People who lost their jobs wait in line to file for unemployment following an outbreak of the coronavirus disease (COVID-19), at an Arkansas Workforce Center in Fort Smith, Arkansas, U.S. April 6, 2020.

People who lost their jobs wait in line to file for unemployment following an outbreak of the coronavirus disease (COVID-19), at an Arkansas Workforce Center in Fort Smith, Arkansas, U.S. April 6, 2020.

Nick Oxford | File Photo | REUTERS

The dramatic burst of unemployment claims that began in late March proves that the PPP and other government assistance wasn’t enough to keep an unprecedented number of workers from losing their jobs. As the unemployment charts demonstrate, the PPP money may have come too late to have been fully effective. 

In our survey, small business owners who have applied for PPP loans are actually much more likely than those who have not applied to say they have furloughed or laid off employees as a result of the coronavirus crisis (37% vs. 11%). Most of those who have applied are still waiting to hear whether they were accepted. 

But the PPP still has some bright spots in the small business environment. Of those who have applied for a PPP loan and who have had to make headcount cuts, 57% expect to hire all and 36% expect to hire some of their workers back. Among those who have not applied, 48% expect to hire back all and 37% expect to hire back some of their lost workers. 

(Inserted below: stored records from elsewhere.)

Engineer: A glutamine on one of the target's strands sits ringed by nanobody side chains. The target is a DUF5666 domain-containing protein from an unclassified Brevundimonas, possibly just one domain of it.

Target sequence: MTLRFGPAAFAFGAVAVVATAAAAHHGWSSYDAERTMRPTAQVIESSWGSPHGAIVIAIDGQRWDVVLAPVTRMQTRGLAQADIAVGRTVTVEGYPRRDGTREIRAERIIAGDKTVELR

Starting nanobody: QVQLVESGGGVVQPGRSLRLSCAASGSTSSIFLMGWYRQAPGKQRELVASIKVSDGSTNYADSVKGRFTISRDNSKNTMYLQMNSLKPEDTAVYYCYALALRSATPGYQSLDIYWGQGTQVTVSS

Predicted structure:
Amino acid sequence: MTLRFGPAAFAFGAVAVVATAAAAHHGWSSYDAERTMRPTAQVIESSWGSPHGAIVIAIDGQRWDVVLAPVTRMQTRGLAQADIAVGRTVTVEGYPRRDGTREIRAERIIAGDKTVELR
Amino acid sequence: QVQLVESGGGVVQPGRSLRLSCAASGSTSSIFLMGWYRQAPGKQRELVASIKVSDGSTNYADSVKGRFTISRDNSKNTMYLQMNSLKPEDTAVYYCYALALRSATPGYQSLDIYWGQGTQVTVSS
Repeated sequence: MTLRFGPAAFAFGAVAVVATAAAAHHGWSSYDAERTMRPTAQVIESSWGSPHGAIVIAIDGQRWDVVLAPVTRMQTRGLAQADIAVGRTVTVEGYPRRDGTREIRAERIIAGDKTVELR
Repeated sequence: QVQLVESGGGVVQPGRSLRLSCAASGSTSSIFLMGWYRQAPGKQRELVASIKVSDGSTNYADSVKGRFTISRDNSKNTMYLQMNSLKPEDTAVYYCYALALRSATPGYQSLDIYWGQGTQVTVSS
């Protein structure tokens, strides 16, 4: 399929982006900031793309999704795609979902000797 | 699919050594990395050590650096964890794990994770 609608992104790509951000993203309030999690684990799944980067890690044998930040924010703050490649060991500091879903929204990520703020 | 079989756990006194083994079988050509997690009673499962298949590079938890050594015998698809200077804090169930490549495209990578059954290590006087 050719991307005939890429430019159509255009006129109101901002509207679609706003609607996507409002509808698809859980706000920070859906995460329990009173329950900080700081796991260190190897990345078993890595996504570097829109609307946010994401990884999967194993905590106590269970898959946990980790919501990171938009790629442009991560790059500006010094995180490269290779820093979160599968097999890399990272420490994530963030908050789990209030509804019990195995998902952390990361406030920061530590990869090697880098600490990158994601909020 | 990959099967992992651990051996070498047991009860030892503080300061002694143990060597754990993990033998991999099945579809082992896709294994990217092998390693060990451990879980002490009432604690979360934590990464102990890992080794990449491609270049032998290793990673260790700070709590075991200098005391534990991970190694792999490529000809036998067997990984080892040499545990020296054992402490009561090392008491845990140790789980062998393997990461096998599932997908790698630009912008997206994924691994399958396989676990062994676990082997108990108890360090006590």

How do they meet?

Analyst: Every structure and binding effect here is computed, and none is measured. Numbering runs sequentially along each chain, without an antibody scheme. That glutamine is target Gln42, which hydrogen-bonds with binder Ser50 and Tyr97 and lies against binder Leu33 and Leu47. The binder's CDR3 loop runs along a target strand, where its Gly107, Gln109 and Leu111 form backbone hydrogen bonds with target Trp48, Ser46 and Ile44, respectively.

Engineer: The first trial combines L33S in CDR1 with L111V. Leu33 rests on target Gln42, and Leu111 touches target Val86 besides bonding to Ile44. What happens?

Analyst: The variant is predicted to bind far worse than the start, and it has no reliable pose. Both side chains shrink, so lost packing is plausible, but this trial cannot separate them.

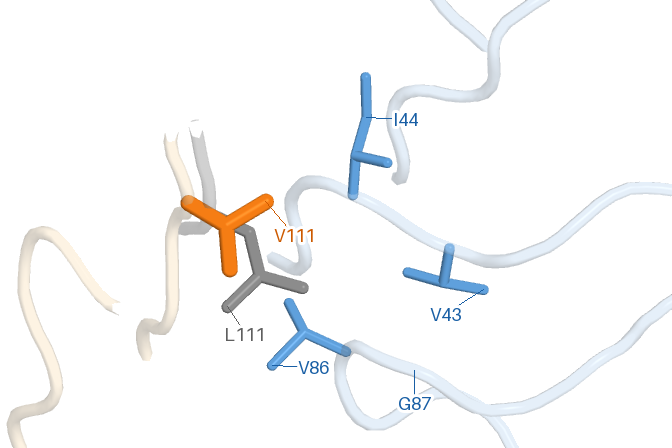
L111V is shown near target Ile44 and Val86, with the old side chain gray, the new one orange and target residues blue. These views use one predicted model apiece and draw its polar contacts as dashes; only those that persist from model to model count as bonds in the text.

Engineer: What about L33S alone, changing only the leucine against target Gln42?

Upended expectations make hiring forecasts difficult

Extrapolating previous results forward is a notoriously bad way to make predictions, but the coronavirus-induced plummet in demand that small business owners experienced from March into April was truly a shock, particularly as it related to hiring expectations. Just a few months ago, our CNBC|SurveyMonkey Small Business Survey covered the extreme measures small businesses were taking to add workers in a tight economy: upping their salary offers, adding benefits, and creating more flexible work policies. 

In fact, in the 12 previous quarters of the survey, at most 10% of small business owners had said they expected their staff of full-time employees to decrease — and that number hadn’t been that high since the third quarter of 2017. Since then, it has hovered in the single digits. 

 

Things are of course different now, which makes the future harder to predict. This quarter, 21% of small business owners say they expect their staff size to decrease in the next year, while 15% expect it to increase (down from 32%). That means that more small business owners now expect the number of full-time employees to decrease in the next year than expect it to increase — the first time that has been reported in the three years of this survey. 

Cutting the data by demographics and business characteristics reveals no secret success story waiting to emerge in this crisis.

No single region, sector, or industry is better positioned to get back to normal when the national economy is in a total shutdown. Though by definition some small businesses have always been very small — most, in fact, have fewer than five employees aside from the owner — small businesses of all sizes reported about the same percentage decrease in hiring expectations from the first quarter to now. 

 

Just as small business owners couldn’t foresee the coming economy-wide shocks in Q1, they can’t be relied upon to know how their business’s hiring will change in the coming weeks and months. Small business owners’ intentions are to hire back their lost workers when we all get back to normal. A lot can change in the meantime.